A paradox arises when you try to analyse economic data. Most economic theories take a ceteris paribus form because an economy is embedded in society and subject to all sorts of influences, political cultural etc. If there are any valid generalisations in economics, therefore, you would expect them to become apparent only over an extended number of observations, giving all the other factors time to “average out”. No theory of interest rates or exchange rates, for example, even pretends to explain the high-frequency movements of these variables because they depend on fluctuating sentiment and the accident of market positions. Economies, however, are evolving. Tastes, products and structures are changing continually which is highly likely to change any relationship under consideration. Certainly any particular parameterization of a relationship will change. Is there a gap, or rather a window of opportunity, between the noisy short-term and the ever-evolving long term, in which an economic relation can be tested or measured? There is no guarantee but unless we look for one economics becomes a branch of theology.

The interesting thing about Bayesian methods is that any controversy about them is the province of philosophers not practitioners. When the armed services of any country look for a crashed aeroplane site they combine fragments of probabilistic information using a Bayesian approach. They do so because it works better than any other method tried to date. Bayesian stats are used because they work. Note that the site of the crash is certain in the Asad sense but so what? We still have to find it. People bet on past events as easily as on future events.

Probability is always a matter of epistemology; nature may be entirely deterministic for all we know.
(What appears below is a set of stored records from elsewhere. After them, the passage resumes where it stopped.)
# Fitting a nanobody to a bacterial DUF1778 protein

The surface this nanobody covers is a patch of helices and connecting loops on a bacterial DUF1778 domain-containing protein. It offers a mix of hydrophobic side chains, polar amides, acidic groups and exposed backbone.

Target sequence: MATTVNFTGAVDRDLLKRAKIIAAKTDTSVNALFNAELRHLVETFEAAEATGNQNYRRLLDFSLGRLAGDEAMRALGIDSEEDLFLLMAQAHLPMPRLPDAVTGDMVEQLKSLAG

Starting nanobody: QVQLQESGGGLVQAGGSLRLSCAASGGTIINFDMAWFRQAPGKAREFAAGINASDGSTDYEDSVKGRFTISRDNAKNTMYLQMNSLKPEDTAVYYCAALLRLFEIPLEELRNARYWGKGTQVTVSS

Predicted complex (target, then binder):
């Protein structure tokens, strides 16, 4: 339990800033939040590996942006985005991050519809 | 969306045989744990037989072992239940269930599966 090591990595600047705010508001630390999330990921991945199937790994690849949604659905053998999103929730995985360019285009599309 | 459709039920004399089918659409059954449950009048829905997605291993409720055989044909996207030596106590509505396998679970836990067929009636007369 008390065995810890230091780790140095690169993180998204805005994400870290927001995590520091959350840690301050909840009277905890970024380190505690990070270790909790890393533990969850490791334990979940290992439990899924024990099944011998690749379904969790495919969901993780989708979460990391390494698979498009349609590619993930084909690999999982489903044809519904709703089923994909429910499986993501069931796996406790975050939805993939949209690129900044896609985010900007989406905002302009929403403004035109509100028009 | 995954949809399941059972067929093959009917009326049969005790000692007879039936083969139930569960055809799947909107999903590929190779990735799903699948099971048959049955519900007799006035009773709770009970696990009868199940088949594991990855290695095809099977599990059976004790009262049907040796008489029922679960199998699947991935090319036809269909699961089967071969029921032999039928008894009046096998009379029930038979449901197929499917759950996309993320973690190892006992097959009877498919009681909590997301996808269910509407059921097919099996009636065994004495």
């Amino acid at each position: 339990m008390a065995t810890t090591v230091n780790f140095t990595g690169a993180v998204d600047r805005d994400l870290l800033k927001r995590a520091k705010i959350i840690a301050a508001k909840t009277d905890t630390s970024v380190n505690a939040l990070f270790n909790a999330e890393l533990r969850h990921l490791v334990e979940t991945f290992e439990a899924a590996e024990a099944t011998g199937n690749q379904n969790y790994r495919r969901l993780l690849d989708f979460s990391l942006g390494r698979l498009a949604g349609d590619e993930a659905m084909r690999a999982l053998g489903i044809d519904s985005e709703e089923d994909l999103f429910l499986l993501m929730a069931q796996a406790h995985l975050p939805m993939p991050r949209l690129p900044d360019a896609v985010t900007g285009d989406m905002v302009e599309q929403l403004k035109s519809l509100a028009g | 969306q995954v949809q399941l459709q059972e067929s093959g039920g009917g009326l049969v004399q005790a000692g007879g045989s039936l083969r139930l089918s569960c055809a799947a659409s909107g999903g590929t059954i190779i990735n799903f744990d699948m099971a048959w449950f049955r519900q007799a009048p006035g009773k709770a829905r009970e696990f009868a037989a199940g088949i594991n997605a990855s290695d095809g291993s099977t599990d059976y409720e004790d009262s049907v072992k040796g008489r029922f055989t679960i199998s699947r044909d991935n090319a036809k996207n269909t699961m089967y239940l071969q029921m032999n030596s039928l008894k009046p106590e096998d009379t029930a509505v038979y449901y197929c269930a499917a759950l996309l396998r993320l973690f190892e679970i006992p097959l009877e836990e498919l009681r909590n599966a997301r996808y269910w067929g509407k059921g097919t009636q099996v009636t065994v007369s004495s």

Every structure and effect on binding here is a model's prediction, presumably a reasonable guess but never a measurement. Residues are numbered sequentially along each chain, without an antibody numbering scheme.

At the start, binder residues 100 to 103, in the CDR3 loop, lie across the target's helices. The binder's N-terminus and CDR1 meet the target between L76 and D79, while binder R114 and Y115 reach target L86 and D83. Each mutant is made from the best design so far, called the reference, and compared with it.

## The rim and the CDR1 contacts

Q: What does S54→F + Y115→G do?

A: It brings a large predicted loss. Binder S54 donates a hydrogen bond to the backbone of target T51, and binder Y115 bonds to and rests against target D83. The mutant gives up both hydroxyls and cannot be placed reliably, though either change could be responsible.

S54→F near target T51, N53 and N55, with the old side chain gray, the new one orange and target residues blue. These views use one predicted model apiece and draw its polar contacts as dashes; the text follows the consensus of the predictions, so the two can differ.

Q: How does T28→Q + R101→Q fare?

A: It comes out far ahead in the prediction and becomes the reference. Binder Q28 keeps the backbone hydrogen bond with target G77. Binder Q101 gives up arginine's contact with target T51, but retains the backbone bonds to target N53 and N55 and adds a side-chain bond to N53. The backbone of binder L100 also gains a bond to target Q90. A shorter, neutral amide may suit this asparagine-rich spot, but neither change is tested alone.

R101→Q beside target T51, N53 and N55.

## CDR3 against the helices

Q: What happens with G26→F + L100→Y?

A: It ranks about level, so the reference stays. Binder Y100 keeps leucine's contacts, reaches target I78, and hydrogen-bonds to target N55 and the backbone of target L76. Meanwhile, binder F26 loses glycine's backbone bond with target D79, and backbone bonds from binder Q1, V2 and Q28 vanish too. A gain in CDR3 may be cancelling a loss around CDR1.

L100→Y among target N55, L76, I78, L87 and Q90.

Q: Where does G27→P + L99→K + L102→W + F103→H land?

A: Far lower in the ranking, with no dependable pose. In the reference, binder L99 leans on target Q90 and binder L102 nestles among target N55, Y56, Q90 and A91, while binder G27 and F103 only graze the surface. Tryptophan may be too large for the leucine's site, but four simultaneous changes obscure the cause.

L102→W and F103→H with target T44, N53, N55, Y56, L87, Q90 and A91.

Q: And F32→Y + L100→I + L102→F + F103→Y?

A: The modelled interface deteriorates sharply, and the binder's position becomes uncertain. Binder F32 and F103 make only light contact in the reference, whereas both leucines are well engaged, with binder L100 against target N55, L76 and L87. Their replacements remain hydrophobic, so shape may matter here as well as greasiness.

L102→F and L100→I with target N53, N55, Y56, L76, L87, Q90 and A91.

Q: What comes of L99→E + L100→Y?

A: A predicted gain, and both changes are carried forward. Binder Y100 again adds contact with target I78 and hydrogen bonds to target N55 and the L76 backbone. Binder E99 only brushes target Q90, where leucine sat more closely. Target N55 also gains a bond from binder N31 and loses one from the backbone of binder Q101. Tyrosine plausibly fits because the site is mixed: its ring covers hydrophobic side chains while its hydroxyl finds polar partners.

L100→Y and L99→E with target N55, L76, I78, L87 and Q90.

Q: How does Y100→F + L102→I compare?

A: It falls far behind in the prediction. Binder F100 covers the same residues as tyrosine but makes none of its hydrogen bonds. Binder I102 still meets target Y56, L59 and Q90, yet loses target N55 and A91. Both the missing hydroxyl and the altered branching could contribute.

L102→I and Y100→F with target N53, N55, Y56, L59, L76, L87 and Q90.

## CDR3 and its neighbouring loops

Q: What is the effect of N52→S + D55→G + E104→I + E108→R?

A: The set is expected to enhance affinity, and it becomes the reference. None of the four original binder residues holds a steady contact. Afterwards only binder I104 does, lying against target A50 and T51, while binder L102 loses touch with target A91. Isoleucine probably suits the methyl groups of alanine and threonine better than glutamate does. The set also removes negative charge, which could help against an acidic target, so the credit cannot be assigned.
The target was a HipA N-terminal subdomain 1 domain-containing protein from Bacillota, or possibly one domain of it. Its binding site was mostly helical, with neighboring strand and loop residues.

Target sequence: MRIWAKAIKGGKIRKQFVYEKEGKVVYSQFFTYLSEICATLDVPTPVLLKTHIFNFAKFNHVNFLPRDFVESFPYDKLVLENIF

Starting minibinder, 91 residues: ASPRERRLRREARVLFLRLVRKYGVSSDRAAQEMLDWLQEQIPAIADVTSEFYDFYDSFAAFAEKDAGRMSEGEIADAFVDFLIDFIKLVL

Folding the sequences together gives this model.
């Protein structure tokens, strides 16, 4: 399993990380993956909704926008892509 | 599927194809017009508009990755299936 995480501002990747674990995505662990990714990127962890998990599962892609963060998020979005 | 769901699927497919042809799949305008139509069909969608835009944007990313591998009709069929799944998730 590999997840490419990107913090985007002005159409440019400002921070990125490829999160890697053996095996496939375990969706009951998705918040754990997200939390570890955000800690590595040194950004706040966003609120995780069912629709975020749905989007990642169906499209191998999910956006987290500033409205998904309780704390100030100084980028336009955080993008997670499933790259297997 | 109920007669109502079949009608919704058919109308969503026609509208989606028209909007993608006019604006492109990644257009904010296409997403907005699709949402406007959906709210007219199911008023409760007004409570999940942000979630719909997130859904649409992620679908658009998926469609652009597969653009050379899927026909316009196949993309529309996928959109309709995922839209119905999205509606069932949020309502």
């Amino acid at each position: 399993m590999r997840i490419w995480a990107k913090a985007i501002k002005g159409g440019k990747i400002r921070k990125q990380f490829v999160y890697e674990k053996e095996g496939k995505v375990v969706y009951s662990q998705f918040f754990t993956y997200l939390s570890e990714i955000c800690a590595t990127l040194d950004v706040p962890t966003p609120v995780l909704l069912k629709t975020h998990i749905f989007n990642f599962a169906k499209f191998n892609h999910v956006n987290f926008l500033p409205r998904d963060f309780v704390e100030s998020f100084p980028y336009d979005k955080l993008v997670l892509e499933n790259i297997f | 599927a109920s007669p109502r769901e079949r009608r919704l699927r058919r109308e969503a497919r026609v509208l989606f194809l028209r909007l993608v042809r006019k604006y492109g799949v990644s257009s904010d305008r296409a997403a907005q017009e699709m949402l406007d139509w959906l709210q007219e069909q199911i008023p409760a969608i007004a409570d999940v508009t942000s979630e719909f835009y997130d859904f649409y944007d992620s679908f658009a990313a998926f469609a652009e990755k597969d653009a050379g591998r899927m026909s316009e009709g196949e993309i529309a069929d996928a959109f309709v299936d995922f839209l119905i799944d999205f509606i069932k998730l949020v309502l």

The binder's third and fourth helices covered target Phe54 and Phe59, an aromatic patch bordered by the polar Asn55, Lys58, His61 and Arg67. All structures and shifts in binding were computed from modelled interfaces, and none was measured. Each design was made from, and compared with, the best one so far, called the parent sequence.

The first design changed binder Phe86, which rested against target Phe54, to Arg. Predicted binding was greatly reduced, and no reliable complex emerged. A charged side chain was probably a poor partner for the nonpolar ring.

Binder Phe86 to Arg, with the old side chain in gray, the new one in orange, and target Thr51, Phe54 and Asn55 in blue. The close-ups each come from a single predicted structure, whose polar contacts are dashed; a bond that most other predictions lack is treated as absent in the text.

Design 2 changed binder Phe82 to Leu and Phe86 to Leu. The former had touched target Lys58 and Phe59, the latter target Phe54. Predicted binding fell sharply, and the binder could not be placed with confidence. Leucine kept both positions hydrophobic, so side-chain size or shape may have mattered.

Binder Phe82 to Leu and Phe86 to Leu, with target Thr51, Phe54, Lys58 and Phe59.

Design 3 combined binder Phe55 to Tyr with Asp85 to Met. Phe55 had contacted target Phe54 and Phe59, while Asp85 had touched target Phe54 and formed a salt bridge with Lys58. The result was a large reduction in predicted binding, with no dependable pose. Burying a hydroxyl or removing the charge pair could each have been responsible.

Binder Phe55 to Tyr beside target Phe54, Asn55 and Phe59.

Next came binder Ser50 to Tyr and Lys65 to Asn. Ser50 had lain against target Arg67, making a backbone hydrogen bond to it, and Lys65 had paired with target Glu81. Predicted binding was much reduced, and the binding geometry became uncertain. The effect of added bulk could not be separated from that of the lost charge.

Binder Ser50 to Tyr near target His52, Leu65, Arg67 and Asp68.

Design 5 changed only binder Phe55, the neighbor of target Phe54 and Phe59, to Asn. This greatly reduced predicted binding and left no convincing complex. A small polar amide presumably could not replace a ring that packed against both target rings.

Take out human observers and there is no such thing as objective probability.

If you think you know anything, as more evidence comes in Bayes tells you how to use it to update what you know. If you turn out to be wrong the fault was in your prior belief, not Bayes. Or should I say not Price. It was my compatriot Richard Price who extracted Bayes law from the notebooks of his deceased friend Thomas Bayes. Both were non-conformist Christian ministers, Bayes a Presbyterian from London and Price a unitarian from Llangeinor in Wales.